Comment s’effectue la communication entre ce textile connecté et l’application mobile nécessaire à son emploi ?
Le capteur, composé d’une LED et d’une puce, fait la taille d’un timbre-poste. Il communique avec le smartphone via la technologie Bluetooth à basse consommation, auquel il envoie une information basique. Cette dernière est ensuite traitée grâce à un algorithme. L’intelligence artificielle nous permet de tester le produit et d’établir la courbe de dégradation des bactéries. À l’heure actuelle, nous continuons nos tests dans le but de vérifier si, à l’usage, les résultats sont les mêmes que ceux que nous avions prévus grâce à la cinétique de dégradation des bactéries sur le gant.
Dans quelles conditions cette intelligence artificielle a-t-elle pu être mise au point ?
Grâce à l’Université de Haute-Alsace et le professeur Pierre-Alain Muller, vice-président innovation, nous avons pu accéder à des techniques de développement essentielles au développement de notre intelligence artificielle. Sans toutes les ressources qualifiées qui ont été mises à notre disposition, notre TPE n’aurait pas pu mener ce projet à son terme.
Quels procédés vous permettront d’assurer l’apprentissage en continu de cette intelligence artificielle ?
Pour améliorer l’algorithme, nous allons faire circuler une certaine quantité de gants, et suivre l’évolution des cas de Covid-19 a minima en Europe et en Amérique du Nord. Les gants seront récupérés régulièrement pour analyse.
Avez-vous prévu un moyen d’assurer la gestion de la fin de vie de cet article ?

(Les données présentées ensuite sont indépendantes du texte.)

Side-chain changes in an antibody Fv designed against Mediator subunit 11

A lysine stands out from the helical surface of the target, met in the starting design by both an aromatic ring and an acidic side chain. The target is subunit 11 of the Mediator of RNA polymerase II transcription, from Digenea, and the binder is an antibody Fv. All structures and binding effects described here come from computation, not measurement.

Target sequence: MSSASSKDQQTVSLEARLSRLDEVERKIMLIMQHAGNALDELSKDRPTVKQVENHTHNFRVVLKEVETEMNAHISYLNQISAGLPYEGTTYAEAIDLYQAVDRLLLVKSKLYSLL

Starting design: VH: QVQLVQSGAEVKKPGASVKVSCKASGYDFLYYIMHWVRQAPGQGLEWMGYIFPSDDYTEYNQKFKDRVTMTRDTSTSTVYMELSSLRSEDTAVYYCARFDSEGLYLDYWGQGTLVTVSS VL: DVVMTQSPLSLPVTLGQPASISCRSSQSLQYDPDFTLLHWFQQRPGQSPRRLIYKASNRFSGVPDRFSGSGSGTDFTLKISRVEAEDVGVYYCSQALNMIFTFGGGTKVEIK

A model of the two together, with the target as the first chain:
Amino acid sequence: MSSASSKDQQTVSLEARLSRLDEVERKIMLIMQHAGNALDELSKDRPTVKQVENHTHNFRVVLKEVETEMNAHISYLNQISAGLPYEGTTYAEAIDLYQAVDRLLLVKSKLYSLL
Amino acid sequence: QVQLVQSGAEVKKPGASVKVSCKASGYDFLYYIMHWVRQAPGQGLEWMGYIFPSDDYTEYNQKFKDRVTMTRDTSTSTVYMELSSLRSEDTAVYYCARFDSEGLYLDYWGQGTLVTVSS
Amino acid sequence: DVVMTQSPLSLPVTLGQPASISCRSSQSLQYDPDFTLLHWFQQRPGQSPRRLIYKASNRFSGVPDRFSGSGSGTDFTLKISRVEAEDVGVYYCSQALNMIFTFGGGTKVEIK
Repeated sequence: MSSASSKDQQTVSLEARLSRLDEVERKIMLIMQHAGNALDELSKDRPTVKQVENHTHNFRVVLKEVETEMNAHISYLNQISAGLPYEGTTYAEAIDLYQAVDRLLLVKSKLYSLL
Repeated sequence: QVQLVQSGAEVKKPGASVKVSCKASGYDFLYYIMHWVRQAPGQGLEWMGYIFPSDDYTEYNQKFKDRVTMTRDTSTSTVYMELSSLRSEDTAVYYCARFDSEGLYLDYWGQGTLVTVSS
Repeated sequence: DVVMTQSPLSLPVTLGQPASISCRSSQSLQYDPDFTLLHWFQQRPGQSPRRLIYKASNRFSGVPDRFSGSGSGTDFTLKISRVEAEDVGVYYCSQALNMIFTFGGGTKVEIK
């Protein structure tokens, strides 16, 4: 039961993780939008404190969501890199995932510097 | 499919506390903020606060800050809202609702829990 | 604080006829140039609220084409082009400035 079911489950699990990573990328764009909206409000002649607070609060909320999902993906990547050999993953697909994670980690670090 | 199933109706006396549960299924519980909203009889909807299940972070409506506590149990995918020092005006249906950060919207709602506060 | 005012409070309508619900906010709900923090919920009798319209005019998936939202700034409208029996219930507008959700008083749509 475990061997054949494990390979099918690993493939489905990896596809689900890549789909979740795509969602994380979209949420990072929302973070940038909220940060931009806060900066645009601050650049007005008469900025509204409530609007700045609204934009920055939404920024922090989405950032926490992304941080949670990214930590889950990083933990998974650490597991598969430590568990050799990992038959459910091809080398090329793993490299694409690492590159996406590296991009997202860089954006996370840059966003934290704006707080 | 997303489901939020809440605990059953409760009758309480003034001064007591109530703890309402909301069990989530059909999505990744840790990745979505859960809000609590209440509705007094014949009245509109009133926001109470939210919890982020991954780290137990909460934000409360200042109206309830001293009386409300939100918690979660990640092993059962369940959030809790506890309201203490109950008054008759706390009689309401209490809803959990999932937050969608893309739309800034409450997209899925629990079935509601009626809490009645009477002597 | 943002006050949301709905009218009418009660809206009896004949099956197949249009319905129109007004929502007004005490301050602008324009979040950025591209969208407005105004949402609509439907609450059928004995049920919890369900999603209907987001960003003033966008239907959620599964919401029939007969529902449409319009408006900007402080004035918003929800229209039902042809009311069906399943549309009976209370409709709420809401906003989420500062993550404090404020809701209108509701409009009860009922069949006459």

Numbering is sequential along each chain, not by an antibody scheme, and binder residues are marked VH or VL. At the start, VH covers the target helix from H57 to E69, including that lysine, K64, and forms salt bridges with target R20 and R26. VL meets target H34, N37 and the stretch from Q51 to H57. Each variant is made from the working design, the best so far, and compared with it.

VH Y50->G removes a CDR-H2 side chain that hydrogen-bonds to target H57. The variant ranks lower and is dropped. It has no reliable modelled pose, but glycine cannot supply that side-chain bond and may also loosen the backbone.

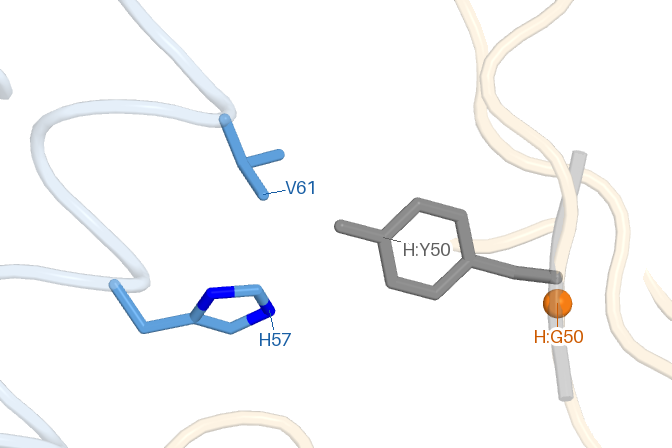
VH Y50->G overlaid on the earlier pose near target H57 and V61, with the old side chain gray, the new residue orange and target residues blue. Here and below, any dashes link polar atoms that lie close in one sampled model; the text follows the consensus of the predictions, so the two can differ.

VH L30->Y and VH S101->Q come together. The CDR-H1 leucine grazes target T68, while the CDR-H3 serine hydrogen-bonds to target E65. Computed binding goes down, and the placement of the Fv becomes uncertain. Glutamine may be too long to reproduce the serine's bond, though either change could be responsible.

Nous avons tenu à développer ce produit dans le respect des règles de développement durable. Ainsi, ce gant est pensé pour pouvoir nous être retourné en fin de vie ou en cas de défaillance. L’objectif est de pouvoir récupérer un certain nombre de composants, notamment les électroniques. Ni le textile, ni les différents composants n’ont vocation à finir à la poubelle.